The crate was at the bottom of a thick snowbank, and beyond that, a steep but smooth decline, the sort of mountain that the rich paid to ski down.
"No footprints." Lunar said brightly. He half-slogged half-fell down the bank, following Lunar's eager steps. Her head snapped around like an owl, searching for an ambush, but nothing came.
It was quiet.
The crate opened with a hiss when Lunar activated it. He leaned against it as she searched it.
"Food!" She stuffed a fruit cake into his mouth, practically feeding him as he swallowed hungrily. Fuck, it was dry and stale and hard and
heaven.
He couldn't even be embarrassed as he picked the crumbs from her fingers, and his groan of delight was bigger still when she fed him some hardtack crackers.
They were awful as he remembered, the staple of every military ration he'd ever had. But they tasted like victory — they were going to make it. It wasn't far and they had everything they needed. Lunar poured some water down his throat and some on his face, slapping him affectionately.
"On my world, we have these green mammals called mothra — algae grows in their fur to camouflage them, you could walk by them every day without seeing them."
He munched on his cracker, watching her.
"They have incredible grip and sharp claws, sharper than this cutlass even. Some warriors embed their claws into our battle-skirts." She tugged her puffer coat down, laughing as she followed his gaze to her golden legs.
"Stay away, predator." She teased as she twirled just out of his grasp.
He felt himself come back to life as he ate silently, enjoying her teasing. "What brought that on?"
She smiled, her trap closing. "Because all they do, each and every day, is hang upside down on their branches, sleeping. They sleep and when they do not slumber, they move so slowly, it takes them years just to reach their breeding mate in the tree next to theirs."
"Ah, I see where this is going." Nate chuckled.
"Come on,
mothra.
Let us speed to victory. It's all downhill, down that steep slope." She danced away from him, beckoning him forth. "And perhaps you will find my tree over the finish line."
Renewed, he followed her. "I like the sound—gaah!" Pain, hot and rushing. His fingers came up, confused, to grasp at the arrow in his shoulder. Something whistled, rustling through his hair.
"Nate!" Lunar cried. Nate fell back, stumbling back to the crate, blood spurting his chest. He couldn't stand, resting his back against the cold metal of the crate and his climbing axe, scanning the hilltops. Lunar's fingers replaced his, checking his injuries.
"How deep?" Nate growled.
"Too deep to remo—"
Nate swore, snapping the arrow shaft, leaving the head buried inside him. If it was a broadhead, it wasn't coming out easily and he might just bleed to death before it did.

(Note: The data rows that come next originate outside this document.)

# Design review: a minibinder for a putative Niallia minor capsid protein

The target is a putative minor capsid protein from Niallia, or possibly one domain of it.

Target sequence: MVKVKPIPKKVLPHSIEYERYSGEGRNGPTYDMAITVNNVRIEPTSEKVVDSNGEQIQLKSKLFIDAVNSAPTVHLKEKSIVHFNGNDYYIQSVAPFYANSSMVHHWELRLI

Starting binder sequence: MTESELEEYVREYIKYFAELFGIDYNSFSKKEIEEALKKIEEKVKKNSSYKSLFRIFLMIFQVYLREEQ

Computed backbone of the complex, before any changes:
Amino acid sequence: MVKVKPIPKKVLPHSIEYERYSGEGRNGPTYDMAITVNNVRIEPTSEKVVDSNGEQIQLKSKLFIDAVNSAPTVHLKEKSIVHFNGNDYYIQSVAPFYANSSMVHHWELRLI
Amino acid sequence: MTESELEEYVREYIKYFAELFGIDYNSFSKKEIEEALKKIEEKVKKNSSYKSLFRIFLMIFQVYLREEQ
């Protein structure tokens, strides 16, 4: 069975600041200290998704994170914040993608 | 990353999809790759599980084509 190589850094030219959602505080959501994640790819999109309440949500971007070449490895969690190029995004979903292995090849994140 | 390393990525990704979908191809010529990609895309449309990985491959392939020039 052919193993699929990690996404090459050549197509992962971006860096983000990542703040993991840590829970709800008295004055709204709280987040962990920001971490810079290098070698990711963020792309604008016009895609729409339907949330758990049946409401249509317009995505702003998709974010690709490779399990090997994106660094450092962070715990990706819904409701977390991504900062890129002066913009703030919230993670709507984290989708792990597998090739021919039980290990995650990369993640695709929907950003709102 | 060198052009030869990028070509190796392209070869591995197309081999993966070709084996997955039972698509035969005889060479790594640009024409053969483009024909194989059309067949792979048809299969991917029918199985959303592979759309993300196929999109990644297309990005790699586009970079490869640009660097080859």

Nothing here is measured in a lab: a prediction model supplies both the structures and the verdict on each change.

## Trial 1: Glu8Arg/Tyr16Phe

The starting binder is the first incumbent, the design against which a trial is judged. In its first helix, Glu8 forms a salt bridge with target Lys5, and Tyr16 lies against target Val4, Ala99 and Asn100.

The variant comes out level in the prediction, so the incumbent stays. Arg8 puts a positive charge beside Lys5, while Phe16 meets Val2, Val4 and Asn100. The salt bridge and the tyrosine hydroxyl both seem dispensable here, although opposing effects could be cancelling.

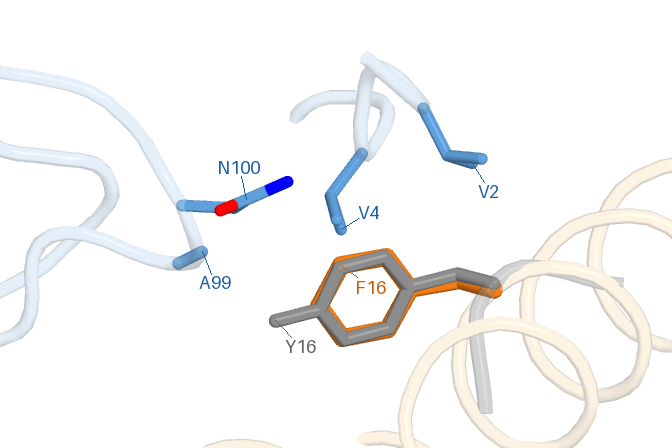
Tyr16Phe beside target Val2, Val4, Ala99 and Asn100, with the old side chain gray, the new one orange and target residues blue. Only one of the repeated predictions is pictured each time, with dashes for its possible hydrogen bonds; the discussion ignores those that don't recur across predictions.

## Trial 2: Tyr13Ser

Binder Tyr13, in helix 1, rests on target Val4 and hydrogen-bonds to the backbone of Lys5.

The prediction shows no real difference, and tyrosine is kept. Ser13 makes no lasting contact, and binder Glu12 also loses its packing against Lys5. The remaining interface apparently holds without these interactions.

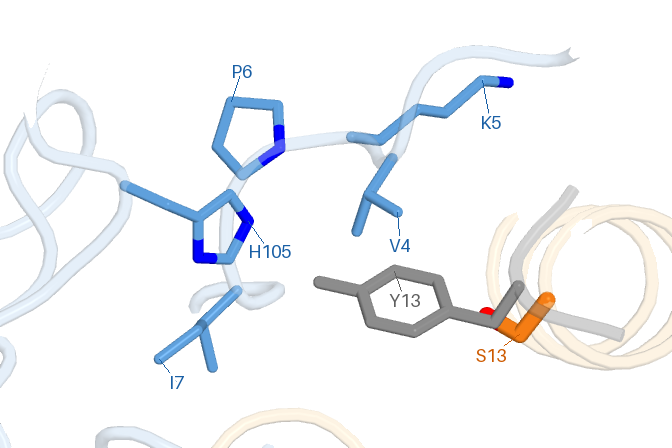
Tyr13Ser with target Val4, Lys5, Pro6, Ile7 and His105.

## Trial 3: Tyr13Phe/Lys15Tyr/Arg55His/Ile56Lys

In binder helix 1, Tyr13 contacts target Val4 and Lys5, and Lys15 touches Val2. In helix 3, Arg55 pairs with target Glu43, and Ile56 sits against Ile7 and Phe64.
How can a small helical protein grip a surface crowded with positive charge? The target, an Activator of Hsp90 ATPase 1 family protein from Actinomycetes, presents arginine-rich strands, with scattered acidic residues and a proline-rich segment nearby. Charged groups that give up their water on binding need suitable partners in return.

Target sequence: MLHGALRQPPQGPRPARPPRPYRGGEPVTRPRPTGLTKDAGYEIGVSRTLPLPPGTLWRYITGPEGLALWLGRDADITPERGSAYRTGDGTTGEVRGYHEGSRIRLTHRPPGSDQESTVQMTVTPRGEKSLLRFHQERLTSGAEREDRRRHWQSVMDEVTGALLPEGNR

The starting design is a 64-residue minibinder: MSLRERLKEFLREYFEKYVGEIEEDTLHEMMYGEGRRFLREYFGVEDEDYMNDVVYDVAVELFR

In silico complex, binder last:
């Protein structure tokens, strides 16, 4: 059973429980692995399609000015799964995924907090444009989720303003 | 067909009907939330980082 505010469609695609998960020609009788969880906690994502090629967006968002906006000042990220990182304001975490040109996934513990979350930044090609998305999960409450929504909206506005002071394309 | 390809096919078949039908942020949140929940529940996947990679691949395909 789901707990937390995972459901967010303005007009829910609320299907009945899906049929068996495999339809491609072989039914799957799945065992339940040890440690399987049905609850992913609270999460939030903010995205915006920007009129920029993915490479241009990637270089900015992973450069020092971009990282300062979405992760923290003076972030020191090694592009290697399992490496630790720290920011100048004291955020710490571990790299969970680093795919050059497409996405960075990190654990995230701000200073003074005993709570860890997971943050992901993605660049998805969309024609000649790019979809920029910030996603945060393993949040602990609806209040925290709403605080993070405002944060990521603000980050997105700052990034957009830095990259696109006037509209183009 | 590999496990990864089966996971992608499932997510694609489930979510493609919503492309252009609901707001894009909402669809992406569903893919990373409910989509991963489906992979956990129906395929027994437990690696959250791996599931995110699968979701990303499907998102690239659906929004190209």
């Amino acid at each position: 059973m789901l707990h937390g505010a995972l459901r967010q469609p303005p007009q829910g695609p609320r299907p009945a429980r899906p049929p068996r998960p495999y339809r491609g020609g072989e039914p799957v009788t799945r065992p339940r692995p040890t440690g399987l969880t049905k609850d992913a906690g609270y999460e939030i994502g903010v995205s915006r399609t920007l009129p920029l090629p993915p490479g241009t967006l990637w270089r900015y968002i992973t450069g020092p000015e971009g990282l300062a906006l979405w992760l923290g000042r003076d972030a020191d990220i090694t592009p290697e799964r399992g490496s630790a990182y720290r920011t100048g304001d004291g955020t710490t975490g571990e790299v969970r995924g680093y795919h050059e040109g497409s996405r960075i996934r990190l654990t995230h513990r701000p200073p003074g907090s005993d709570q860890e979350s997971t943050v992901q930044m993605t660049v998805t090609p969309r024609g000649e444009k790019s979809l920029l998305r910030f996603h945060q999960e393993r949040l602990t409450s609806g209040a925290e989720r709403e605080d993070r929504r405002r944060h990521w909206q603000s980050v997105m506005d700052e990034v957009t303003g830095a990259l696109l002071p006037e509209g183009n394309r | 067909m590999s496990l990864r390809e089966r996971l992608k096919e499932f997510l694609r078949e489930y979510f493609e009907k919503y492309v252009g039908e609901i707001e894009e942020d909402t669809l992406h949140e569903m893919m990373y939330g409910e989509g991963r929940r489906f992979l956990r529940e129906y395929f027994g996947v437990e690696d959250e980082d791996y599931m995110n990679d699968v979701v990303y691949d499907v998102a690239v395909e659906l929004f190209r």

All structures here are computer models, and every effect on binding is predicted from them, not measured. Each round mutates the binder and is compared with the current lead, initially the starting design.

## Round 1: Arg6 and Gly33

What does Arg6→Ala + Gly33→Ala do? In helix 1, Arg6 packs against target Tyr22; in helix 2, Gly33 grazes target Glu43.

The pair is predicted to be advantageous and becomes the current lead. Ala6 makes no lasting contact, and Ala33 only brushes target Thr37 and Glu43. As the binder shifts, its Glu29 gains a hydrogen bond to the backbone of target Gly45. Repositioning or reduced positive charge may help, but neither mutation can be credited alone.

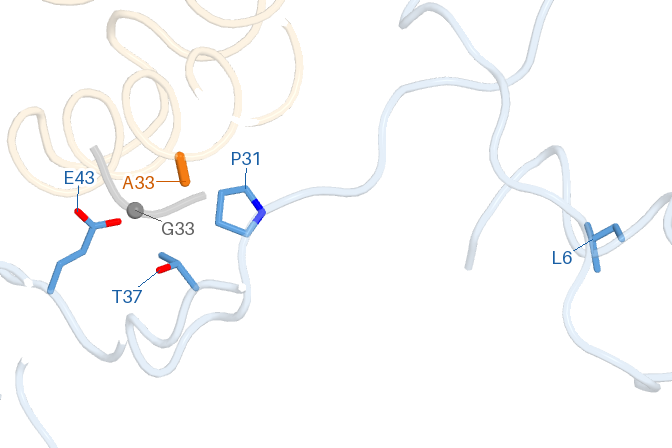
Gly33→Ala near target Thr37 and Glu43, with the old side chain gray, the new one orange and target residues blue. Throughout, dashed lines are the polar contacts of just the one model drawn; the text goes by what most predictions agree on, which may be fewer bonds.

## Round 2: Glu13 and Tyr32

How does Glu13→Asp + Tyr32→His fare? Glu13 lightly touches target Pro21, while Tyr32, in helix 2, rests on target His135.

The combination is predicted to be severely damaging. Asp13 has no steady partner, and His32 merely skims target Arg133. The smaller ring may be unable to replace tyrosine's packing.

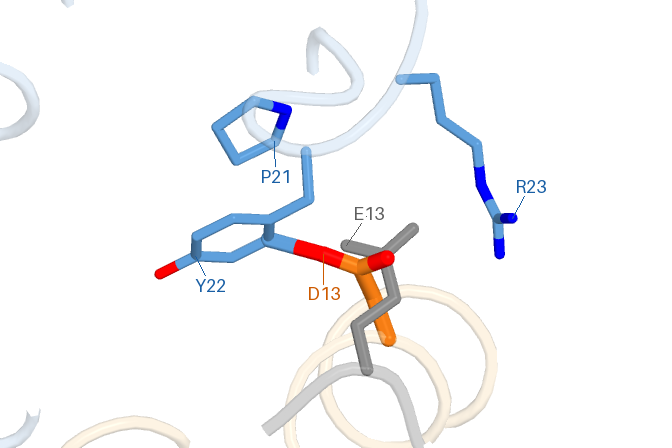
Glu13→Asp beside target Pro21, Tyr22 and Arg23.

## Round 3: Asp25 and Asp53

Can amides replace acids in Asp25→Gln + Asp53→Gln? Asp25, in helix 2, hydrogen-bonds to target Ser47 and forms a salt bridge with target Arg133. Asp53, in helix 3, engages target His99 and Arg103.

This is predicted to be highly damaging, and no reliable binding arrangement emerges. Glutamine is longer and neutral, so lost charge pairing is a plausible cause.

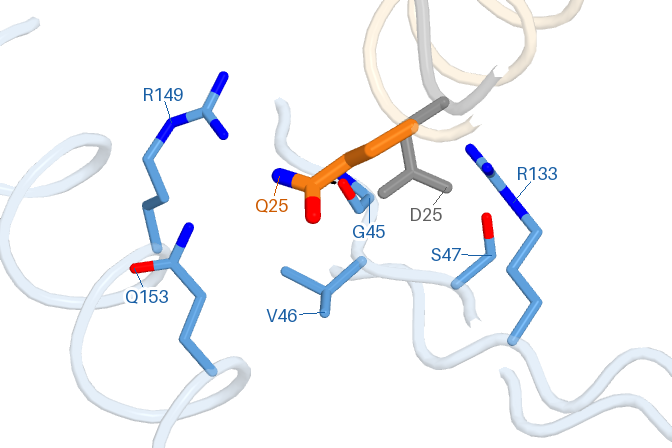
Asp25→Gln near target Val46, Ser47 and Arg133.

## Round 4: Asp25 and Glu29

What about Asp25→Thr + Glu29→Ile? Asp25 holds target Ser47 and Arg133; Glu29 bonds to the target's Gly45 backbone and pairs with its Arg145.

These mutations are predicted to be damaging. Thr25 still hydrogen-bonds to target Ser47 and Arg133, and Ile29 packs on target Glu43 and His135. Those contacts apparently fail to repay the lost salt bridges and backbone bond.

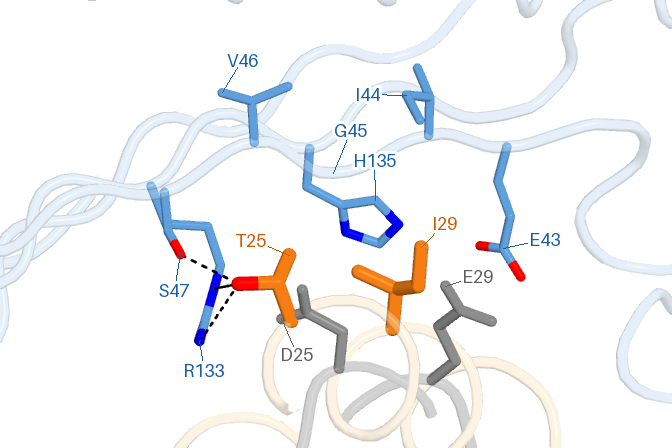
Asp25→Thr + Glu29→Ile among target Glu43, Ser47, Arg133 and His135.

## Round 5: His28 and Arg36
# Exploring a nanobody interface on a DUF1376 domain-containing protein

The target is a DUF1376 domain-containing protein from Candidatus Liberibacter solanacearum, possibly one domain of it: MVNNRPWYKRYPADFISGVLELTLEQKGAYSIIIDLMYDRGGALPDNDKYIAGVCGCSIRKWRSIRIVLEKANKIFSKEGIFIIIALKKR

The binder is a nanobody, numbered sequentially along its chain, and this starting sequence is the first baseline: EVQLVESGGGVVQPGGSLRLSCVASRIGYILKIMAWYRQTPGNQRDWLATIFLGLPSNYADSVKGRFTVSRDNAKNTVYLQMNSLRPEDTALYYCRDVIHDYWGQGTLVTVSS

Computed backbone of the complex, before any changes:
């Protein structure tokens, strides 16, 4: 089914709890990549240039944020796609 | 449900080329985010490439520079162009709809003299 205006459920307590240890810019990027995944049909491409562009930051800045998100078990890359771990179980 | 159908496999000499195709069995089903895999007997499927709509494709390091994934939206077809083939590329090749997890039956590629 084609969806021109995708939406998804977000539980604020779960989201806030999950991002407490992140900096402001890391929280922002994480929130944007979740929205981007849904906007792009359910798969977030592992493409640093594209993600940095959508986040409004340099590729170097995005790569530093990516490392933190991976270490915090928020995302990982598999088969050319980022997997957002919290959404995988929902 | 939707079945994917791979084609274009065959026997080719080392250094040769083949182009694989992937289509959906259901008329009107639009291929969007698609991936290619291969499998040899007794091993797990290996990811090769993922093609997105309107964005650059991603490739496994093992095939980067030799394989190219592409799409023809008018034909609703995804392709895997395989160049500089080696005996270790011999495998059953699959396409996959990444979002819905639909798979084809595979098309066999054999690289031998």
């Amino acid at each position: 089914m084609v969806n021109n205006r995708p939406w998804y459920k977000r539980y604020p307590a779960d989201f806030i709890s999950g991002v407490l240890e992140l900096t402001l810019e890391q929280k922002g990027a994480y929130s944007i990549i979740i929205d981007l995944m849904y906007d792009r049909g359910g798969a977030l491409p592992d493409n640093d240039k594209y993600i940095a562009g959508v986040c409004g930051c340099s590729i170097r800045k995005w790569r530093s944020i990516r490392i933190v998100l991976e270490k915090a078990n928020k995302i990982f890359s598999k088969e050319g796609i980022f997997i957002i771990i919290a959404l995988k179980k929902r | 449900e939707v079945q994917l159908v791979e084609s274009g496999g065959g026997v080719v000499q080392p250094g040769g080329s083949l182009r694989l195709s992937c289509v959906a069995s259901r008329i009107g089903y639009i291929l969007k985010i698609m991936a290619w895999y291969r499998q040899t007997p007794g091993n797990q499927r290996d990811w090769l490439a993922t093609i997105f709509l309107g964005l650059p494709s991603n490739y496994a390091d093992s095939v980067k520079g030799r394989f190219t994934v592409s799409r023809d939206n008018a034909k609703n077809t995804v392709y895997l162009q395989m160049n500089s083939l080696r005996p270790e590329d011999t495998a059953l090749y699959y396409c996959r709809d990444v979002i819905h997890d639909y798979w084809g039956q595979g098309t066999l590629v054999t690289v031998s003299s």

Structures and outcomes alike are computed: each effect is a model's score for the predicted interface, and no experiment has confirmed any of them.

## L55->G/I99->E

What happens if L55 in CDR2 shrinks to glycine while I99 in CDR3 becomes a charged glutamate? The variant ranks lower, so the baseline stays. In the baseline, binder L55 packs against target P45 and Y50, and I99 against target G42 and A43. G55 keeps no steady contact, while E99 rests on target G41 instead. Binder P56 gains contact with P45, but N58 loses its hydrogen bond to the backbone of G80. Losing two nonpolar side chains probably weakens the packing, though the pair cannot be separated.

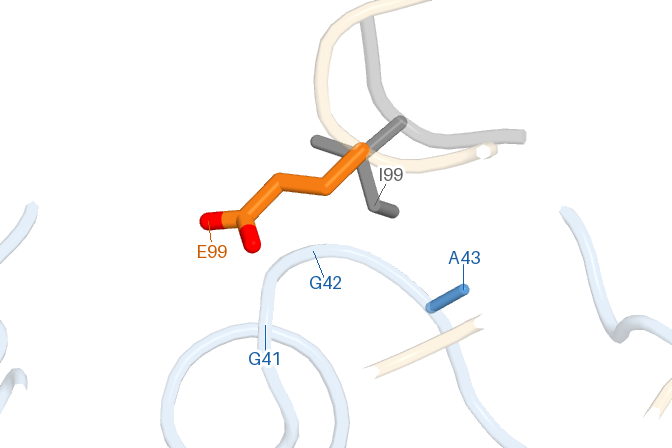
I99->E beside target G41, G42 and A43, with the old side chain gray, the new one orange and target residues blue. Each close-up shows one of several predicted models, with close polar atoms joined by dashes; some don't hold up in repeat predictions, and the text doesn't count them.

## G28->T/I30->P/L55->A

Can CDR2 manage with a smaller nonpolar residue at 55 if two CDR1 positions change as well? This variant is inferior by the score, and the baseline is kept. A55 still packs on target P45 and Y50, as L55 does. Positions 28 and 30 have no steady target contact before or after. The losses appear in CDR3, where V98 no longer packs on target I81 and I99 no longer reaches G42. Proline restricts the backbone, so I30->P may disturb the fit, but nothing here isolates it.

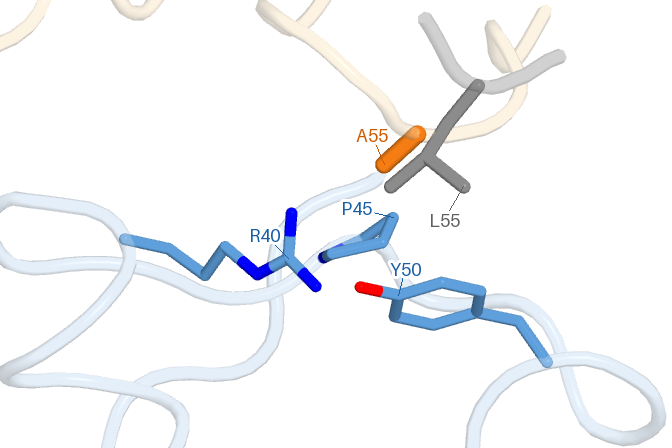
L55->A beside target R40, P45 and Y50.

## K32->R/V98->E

He glanced over the crate.
A figure slid down from the hill-top, bow in hand.
No.
"Bastian?" He spat in disbelief.
"Lunar, back away." The stocky man yelled. "I don't want to hurt you."
Nate's mind swam with confusion. Bastian — his always smiling, always cheerful teammate. It made no sense. Bastian wouldn't do this...
"Bastian, why are you doing this?" Lunar screamed.
"Bastian, I would have given you whatev—" Nate fell silent as realization dawned. Bastian wouldn't do this, unless...
"It was you." Nate called out over the crate, shutting his eyes tightly, seeing starbursts in the black, his stomach roiling. "Not Xavier. You're Jarek's man on the inside. You're the one who turned off the medbay alarms."
Bastian's voice was soft, flat. "All you had to do was die, Nate. I'm sorry. You crossed the wrong people."